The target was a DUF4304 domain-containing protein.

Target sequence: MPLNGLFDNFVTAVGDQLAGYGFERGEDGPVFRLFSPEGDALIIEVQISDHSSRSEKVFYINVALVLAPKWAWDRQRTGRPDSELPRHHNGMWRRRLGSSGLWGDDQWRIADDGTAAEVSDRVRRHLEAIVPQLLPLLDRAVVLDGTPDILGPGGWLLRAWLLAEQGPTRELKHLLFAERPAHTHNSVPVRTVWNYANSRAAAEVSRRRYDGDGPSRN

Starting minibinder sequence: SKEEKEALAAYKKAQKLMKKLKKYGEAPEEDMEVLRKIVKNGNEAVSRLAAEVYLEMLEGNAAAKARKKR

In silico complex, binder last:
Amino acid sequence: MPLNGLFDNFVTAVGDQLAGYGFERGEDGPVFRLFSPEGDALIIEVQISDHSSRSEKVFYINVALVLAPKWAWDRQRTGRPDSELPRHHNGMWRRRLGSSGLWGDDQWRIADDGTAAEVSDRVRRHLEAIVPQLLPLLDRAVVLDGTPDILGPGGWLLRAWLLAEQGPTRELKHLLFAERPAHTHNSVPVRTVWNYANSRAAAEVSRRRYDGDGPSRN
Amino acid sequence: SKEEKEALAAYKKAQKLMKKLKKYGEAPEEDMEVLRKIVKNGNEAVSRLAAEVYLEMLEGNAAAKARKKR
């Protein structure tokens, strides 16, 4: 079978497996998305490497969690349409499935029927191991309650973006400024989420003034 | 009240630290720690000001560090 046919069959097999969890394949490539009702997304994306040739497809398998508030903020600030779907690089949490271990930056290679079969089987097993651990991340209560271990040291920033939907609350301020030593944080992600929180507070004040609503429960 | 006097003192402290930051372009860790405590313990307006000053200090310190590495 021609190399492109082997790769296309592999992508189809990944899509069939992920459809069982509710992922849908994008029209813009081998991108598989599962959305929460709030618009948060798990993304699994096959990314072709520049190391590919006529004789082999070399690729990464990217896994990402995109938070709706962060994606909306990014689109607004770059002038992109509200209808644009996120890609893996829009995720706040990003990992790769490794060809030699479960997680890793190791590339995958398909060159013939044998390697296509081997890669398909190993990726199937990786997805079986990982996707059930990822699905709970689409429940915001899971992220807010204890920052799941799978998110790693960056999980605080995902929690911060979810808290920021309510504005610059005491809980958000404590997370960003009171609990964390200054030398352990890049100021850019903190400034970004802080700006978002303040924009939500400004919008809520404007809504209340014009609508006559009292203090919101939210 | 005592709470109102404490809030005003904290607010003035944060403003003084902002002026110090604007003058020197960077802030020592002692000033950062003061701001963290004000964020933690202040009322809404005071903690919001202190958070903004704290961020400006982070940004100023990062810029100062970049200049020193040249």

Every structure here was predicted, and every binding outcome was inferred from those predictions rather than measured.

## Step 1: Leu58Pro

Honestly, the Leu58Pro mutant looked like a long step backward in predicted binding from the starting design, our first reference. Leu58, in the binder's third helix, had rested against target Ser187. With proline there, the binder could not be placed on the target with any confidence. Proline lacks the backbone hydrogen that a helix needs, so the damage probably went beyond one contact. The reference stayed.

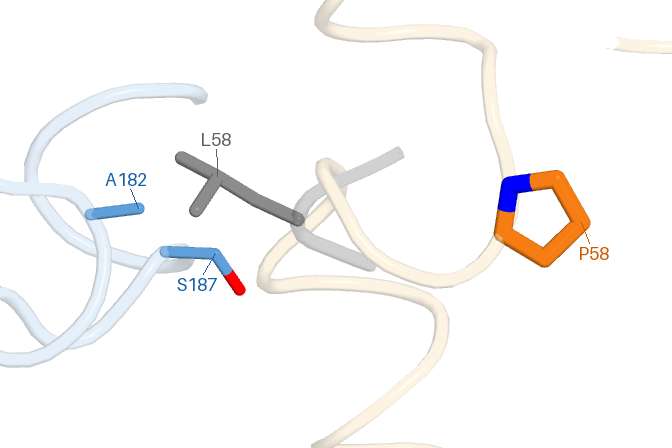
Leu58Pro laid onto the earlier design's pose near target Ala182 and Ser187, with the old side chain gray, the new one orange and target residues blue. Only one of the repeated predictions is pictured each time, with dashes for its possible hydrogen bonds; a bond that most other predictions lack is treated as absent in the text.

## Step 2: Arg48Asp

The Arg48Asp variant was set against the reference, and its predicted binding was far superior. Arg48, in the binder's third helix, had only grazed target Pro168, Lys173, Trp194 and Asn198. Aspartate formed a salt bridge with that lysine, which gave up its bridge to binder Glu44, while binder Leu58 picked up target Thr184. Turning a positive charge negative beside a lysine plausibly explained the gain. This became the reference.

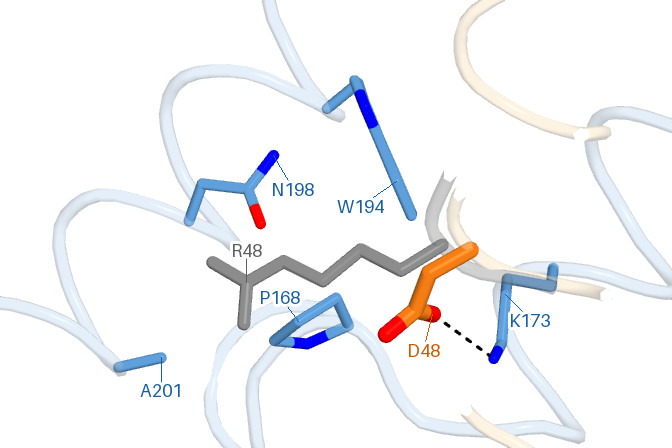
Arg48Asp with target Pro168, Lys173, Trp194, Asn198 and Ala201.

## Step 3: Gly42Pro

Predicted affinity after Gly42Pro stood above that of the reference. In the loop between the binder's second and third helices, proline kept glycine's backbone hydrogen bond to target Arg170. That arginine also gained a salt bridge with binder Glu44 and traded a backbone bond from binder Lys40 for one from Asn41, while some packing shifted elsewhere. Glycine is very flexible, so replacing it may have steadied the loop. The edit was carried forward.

*EXERCISE DESCRIPTION*. Find the word "while" in the listing and copy each line that contains it.

*WRITTEN RESPONSE*.
The Arg48Asp variant was set against the reference, and its predicted binding was far superior. Arg48, in the binder's third helix, had only grazed target Pro168, Lys173, Trp194 and Asn198. Aspartate formed a salt bridge with that lysine, which gave up its bridge to binder Glu44, while binder Leu58 picked up target Thr184. Turning a positive charge negative beside a lysine plausibly explained the gain. This became the reference.
Predicted affinity after Gly42Pro stood above that of the reference. In the loop between the binder's second and third helices, proline kept glycine's backbone hydrogen bond to target Arg170. That arginine also gained a salt bridge with binder Glu44 and traded a backbone bond from binder Lys40 for one from Asn41, while some packing shifted elsewhere. Glycine is very flexible, so replacing it may have steadied the loop. The edit was carried forward.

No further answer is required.